Walentynka od lady Di
Simon Vickers z domu Cheffin tłumaczy, że licytacja pamiątki nie ma być zarzewiem kolejnego z serii skandali obyczajowych, jakie wstrząsnęły w ostatnich miesiącach brytyjskim dworem. "Chodzi tylko o trochę zabawy".
Księżna uznała najwyraźniej, że tekst jest całkiem dobrym pomysłem, bowiem pewnego roku przesłała Lewisowi podobne życzenia z okazji urodzin. "Nie może być zbyt wielu ludzi, którzy dostają kartkę urodzinową od księżnej Diany" - głosił wydrukowany tekst. Obok był odręczny dopisek księżny: "I widzisz? Miałam rację!".
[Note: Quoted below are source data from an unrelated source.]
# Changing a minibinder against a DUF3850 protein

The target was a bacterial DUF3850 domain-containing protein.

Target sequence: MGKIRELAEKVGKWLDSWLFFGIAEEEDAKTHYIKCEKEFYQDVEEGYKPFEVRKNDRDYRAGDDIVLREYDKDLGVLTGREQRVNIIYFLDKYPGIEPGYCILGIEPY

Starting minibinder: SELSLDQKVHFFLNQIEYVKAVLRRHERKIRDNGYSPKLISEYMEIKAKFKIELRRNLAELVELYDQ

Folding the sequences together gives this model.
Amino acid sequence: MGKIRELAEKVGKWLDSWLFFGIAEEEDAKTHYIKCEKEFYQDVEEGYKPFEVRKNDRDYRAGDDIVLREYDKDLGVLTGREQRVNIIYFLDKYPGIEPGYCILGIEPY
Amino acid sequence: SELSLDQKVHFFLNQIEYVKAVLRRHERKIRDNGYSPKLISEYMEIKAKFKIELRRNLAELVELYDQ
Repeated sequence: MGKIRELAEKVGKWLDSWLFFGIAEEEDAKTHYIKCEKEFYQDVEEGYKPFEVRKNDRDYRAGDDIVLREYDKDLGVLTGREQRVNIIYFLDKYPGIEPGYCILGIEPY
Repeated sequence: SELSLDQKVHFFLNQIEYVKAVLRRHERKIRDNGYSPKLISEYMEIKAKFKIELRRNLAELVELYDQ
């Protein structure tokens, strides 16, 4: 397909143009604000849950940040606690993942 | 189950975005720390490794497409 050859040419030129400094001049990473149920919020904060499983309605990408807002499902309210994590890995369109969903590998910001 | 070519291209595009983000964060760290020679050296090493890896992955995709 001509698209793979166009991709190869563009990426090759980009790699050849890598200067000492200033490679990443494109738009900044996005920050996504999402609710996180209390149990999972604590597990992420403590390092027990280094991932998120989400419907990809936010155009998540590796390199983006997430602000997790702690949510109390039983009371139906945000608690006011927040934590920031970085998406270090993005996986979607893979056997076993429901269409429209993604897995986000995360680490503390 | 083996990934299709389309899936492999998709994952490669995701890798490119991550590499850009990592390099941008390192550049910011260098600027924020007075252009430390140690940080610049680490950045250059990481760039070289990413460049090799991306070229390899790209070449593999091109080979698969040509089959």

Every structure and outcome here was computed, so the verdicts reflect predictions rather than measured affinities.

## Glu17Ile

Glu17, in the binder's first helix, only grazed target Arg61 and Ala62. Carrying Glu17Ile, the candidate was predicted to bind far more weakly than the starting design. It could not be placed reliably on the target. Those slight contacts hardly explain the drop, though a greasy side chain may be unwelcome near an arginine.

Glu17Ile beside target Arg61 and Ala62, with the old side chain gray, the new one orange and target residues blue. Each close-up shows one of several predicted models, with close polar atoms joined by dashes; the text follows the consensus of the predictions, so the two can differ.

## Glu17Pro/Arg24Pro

Wdowa po Ronie Lewisie wystawiła na aukcji około sześćdziesięciu kartek od Diany i księcia Karola, jakie jej zmarły mąż dostał przez 30 lat służby na królewskim dworze. Dom aukcyjny liczy, że każda pójdzie za mniej więcej 200 funtów.
Aukcja jest przewidziana dopiero w przyszłym miesiącu, ale walentynkowy prezent jest tak oryginalny, że może warto być cierpliwym?